Think twice before you change jobs



It is difficult for firms to keep all of their employees satisfied throughout business cycles, and the recent downturn was no exception, says James Nicholson, managing director of recruitment firm Robert Walters. He expects to see movement among employees who became disengaged during that time, as market confidence rises.

Nicholson says the global financial crisis was a shock to many organisations that struggled to survive the downturn. And while they implemented strategies to see them through tough times, many neglected to properly communicate with staff.

“From a corporate perspective the consistency of communication is key. Employees have a right to know what is going on in uncertain times, and whether it is positive or negative news,” says Nicholson.

A recent Robert Walters Employee Insight survey of almost 500 professionals revealed that nationally, only 37 per cent of employees admired the actions of their employer throughout the GFC. Eighteen per cent did not approve of the way their employer dealt with the GFC, with one-third of this group becoming disengaged.

Only 32 per cent of baby boomers admired the way their employer handled the downturn against 40 per cent of gen-Ys. Nicholson says baby boomers were more cynical about how their employers handled the downturn because they have been through recessions before.
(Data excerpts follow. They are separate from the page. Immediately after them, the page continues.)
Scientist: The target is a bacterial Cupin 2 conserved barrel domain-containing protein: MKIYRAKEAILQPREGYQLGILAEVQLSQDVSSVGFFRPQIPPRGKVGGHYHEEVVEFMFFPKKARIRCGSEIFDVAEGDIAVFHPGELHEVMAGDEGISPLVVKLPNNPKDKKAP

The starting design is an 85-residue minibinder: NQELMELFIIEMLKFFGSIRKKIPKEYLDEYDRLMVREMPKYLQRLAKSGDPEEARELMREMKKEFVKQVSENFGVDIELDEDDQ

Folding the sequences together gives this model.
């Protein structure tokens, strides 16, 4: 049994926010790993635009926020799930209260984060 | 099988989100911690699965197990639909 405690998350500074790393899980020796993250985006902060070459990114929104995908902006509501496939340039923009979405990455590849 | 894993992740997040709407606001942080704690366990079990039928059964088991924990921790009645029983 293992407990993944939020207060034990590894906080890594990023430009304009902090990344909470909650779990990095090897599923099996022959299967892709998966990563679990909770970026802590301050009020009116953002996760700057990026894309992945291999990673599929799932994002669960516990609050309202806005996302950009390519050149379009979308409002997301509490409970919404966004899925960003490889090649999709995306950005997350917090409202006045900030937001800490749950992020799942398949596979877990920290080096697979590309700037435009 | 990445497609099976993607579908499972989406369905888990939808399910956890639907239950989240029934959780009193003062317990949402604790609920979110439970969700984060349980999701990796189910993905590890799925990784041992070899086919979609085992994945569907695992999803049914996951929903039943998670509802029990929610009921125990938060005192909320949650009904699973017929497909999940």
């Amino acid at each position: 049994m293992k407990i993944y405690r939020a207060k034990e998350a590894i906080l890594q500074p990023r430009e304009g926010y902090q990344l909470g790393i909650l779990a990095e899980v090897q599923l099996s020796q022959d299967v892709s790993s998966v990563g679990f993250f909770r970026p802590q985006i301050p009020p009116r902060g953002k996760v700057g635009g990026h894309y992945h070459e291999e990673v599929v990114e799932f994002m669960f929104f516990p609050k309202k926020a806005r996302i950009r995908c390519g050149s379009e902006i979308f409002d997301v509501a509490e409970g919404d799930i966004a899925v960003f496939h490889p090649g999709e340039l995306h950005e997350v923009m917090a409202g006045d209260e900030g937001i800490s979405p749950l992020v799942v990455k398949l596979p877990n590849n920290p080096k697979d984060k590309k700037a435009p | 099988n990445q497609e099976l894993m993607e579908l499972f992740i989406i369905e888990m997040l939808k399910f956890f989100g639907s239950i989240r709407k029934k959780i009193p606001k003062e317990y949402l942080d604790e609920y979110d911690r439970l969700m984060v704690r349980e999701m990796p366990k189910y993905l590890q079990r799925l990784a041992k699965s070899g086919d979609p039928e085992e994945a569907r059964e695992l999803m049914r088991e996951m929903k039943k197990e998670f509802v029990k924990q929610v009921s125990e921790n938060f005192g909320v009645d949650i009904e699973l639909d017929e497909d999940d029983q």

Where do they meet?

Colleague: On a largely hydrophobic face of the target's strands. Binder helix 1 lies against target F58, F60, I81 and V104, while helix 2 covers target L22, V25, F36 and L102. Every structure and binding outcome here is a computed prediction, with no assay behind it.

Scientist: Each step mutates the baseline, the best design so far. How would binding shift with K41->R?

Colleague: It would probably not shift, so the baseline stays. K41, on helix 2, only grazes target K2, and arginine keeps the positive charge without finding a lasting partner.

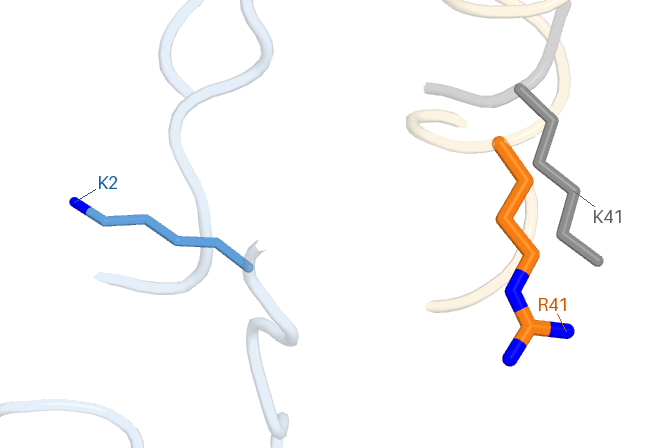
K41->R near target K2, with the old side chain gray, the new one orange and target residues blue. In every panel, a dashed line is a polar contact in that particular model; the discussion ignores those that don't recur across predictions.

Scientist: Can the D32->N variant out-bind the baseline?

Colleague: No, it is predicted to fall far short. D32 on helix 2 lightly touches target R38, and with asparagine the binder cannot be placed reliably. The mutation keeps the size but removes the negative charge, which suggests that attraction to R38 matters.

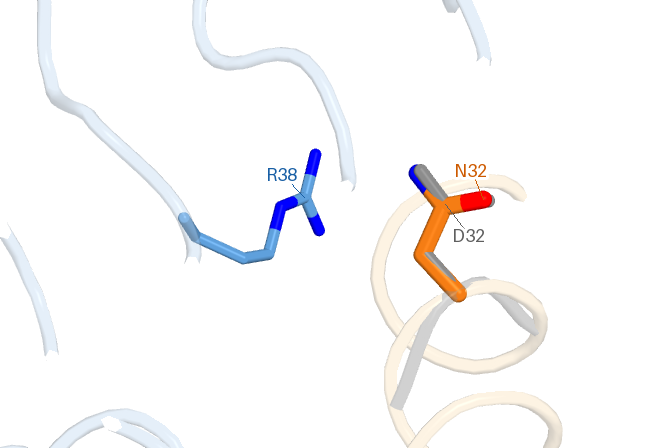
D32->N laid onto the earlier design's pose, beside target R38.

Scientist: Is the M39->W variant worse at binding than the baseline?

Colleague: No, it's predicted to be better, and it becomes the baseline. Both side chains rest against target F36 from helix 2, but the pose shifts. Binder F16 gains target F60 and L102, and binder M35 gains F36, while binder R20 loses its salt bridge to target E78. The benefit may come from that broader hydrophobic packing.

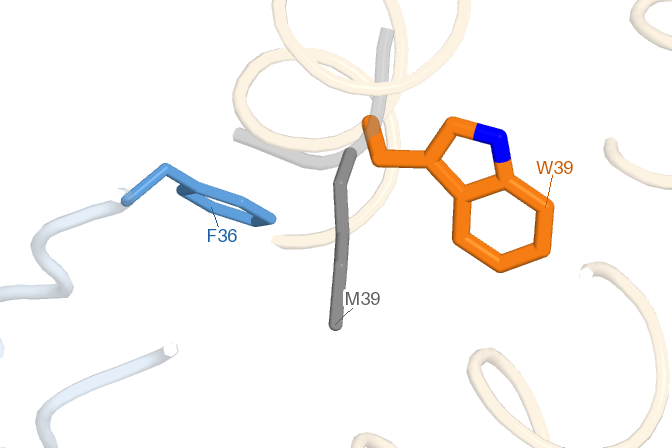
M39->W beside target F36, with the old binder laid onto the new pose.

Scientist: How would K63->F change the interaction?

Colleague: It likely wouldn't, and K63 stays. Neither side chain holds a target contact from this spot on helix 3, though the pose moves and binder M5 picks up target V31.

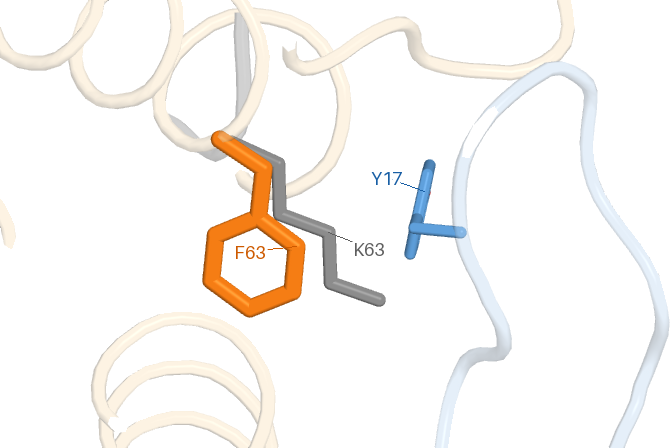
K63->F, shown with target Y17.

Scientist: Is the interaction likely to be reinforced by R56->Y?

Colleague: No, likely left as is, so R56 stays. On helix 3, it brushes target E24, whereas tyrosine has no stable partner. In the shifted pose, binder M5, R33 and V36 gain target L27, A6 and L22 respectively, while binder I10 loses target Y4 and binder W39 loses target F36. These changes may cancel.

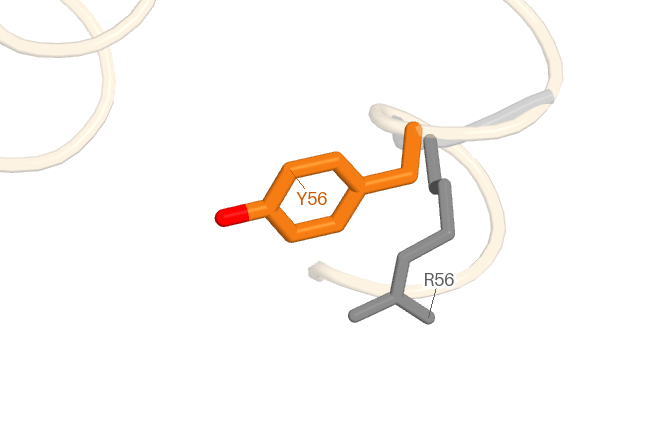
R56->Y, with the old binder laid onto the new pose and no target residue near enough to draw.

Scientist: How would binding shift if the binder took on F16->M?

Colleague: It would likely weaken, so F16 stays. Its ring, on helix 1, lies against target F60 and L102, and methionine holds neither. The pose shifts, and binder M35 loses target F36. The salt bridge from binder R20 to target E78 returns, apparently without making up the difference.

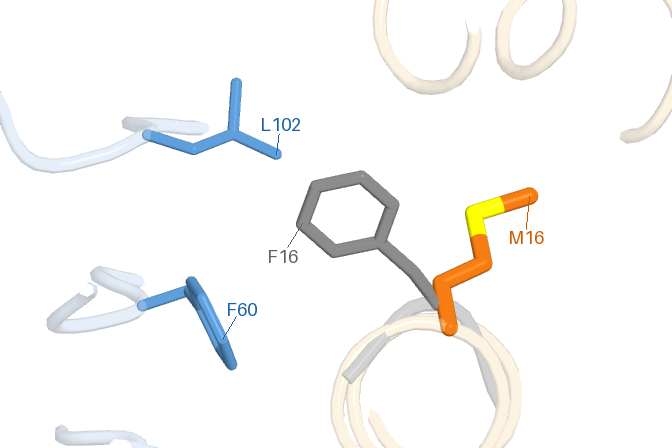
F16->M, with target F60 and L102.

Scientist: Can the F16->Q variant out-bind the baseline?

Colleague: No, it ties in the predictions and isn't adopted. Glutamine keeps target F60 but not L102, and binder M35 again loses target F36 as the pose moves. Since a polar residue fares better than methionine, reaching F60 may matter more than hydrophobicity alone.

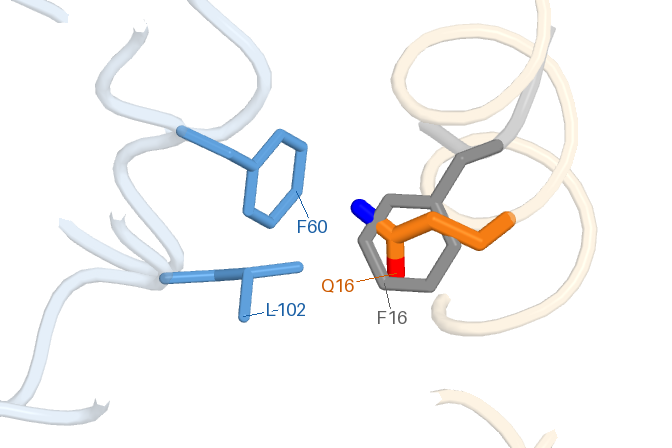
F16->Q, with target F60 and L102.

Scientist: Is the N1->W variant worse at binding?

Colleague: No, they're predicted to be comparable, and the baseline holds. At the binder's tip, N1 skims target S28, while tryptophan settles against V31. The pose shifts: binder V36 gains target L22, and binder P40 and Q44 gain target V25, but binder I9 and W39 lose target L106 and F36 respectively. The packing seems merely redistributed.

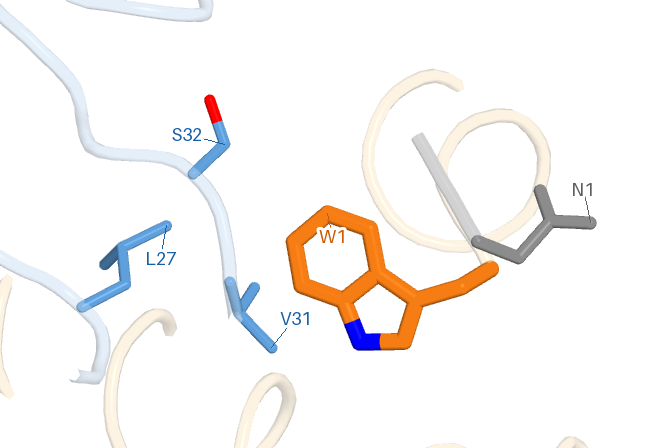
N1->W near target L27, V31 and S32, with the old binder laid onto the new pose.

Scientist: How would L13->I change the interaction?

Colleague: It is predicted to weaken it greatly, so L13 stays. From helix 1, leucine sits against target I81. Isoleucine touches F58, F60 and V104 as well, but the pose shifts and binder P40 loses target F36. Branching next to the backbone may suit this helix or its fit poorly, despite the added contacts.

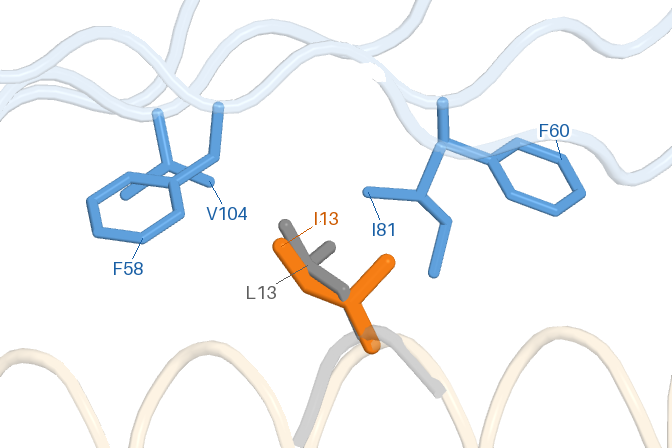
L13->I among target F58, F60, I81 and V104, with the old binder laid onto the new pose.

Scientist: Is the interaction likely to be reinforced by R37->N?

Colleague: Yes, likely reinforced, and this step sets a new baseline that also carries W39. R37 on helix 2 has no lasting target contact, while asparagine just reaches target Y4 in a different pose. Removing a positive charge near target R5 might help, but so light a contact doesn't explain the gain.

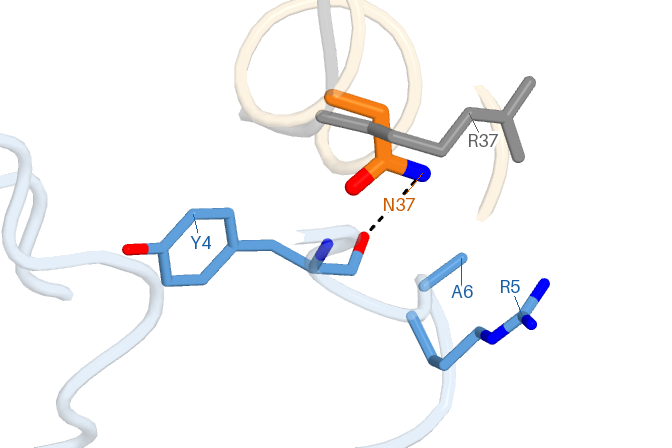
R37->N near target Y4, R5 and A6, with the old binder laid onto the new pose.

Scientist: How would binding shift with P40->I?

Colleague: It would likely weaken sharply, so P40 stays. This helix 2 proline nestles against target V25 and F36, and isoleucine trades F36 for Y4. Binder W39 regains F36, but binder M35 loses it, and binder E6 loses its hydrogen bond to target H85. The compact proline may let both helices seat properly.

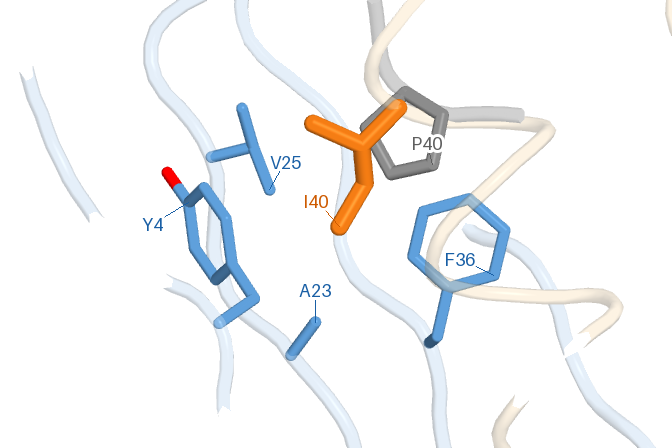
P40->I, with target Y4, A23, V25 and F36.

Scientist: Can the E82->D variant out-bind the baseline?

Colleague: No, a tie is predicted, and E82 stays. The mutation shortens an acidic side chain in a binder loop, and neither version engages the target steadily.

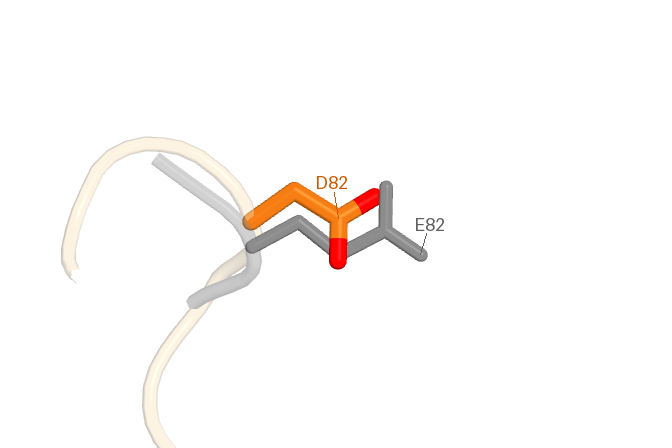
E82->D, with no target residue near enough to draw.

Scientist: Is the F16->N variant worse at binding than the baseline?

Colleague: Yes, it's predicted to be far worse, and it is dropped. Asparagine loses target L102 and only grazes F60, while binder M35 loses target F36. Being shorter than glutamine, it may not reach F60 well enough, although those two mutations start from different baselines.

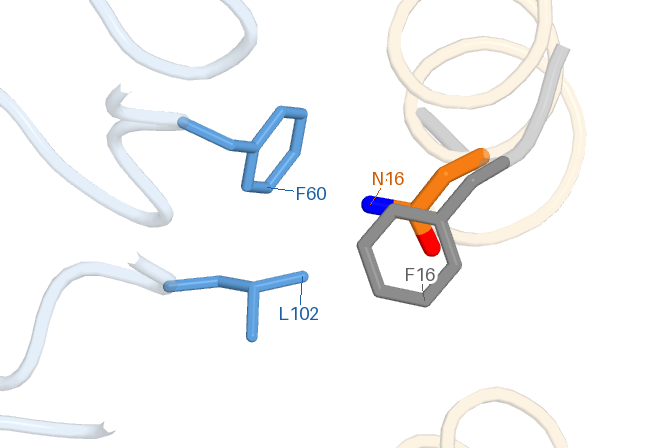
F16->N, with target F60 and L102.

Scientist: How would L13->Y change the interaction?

“They’re older and probably have family to support and have a more rapid need to find work should that work be taken away from them.”

Nicholson says it is harder for baby boomers to re-enter the workforce after they have been made redundant.
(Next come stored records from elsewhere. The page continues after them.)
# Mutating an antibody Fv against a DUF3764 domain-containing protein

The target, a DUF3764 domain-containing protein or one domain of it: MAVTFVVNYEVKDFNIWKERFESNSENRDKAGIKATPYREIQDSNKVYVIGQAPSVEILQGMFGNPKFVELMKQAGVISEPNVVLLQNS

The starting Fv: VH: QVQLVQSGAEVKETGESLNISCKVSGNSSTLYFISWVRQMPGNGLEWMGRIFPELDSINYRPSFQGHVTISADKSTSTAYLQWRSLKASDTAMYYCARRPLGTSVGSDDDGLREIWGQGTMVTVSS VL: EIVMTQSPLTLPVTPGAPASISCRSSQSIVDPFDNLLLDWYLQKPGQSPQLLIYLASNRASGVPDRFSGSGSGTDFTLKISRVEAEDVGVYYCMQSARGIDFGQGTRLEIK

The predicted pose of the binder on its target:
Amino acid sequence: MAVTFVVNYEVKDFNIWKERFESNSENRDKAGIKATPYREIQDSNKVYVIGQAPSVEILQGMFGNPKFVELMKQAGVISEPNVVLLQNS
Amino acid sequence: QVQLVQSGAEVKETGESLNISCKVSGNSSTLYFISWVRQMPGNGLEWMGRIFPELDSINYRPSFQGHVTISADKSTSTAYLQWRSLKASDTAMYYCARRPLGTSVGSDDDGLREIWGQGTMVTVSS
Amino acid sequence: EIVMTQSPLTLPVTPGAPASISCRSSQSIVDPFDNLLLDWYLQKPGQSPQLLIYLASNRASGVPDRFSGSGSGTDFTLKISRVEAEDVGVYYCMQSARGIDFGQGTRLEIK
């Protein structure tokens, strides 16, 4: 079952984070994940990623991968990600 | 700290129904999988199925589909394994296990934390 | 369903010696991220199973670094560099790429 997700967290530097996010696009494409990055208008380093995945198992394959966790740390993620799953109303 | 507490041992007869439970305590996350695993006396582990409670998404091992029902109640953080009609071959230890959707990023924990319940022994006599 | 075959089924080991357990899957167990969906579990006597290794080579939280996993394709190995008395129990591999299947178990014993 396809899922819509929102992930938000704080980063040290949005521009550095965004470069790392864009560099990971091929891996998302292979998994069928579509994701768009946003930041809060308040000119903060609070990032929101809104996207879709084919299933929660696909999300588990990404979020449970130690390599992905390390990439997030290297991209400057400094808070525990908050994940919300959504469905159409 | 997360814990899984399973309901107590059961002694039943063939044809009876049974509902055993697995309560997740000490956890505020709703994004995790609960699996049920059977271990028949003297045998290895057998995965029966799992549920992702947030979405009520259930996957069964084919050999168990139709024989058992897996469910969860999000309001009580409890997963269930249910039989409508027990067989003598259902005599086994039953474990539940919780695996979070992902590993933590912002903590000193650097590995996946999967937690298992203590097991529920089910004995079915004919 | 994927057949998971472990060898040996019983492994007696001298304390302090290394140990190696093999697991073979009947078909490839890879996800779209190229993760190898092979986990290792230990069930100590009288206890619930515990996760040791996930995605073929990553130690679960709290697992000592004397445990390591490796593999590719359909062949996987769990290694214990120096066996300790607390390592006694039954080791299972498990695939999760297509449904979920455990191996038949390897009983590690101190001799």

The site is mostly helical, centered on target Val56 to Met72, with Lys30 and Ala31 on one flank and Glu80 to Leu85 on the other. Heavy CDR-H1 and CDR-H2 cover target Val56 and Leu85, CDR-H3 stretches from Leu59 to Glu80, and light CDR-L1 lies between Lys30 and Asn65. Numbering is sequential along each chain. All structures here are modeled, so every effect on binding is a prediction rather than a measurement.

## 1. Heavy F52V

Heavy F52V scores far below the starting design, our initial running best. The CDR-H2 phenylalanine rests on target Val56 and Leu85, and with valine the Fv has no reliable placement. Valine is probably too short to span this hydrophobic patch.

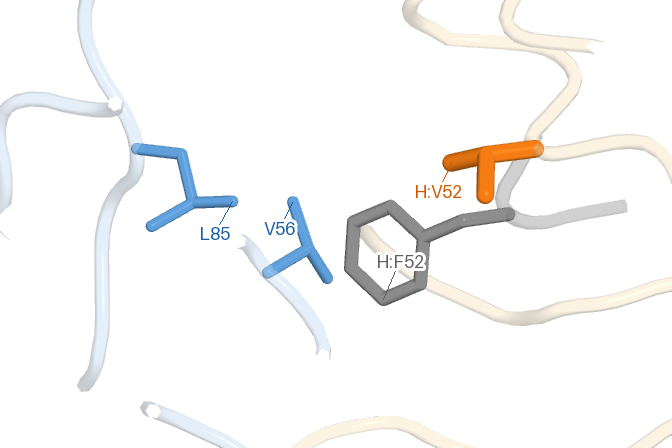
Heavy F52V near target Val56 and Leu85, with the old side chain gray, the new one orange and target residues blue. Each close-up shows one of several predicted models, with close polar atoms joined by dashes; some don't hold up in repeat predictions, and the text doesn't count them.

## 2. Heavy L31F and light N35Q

“Employers tend to rehire young people when they are trying to regenerate the workforce — they rarely go back to the people they let go of. They don’t necessarily favour gen Y, but take people a bit further down the ladder… who are aggressively climbing it.”

Nicholson explains candidates who felt they were treated poorly during the GFC are now using it as a reason to be “looking for other opportunities out there”.

The first six months of this year saw a lot of candidates talking to other organisations with the intention of changing jobs, says Nicholson. But he cautions candidates to do their research before they jump ship, as the employment market isn’t as strong as it is made out to be.

“There is an assumption that employment is on the up and everyone is getting a lot of offers. Actually, inherently by definition, it’s the top 20 per cent who will get multiple offers and who are also probably the happiest and best looked after by their current employer.
 
Everyone tends to chase this same part of the candidate population. There are also a lot of people trying to get back into the workforce who lost positions before the GFC, but who aren’t finding it as easy due to either their profile or skills.”

Candidates may need to upskill to make themselves more competitive, but they also need to be realistic about the strength of the employment market, says Nicholson. There was a lot of confidence in the first half of this year, with companies rehiring as they rebuilt their businesses, but they are now assessing how much room for growth there is.

“I think people are still a bit tentative on that,” he says.

Nicholson advises candidates to consider their options carefully when comparing companies, because there could be a dip down the line.

“People might have moved from one shaky table to another. There is a possibility, hopefully remote, of another downturn. Australia is not isolated in that respect,” he says.

Article from The Australian, July, 2010.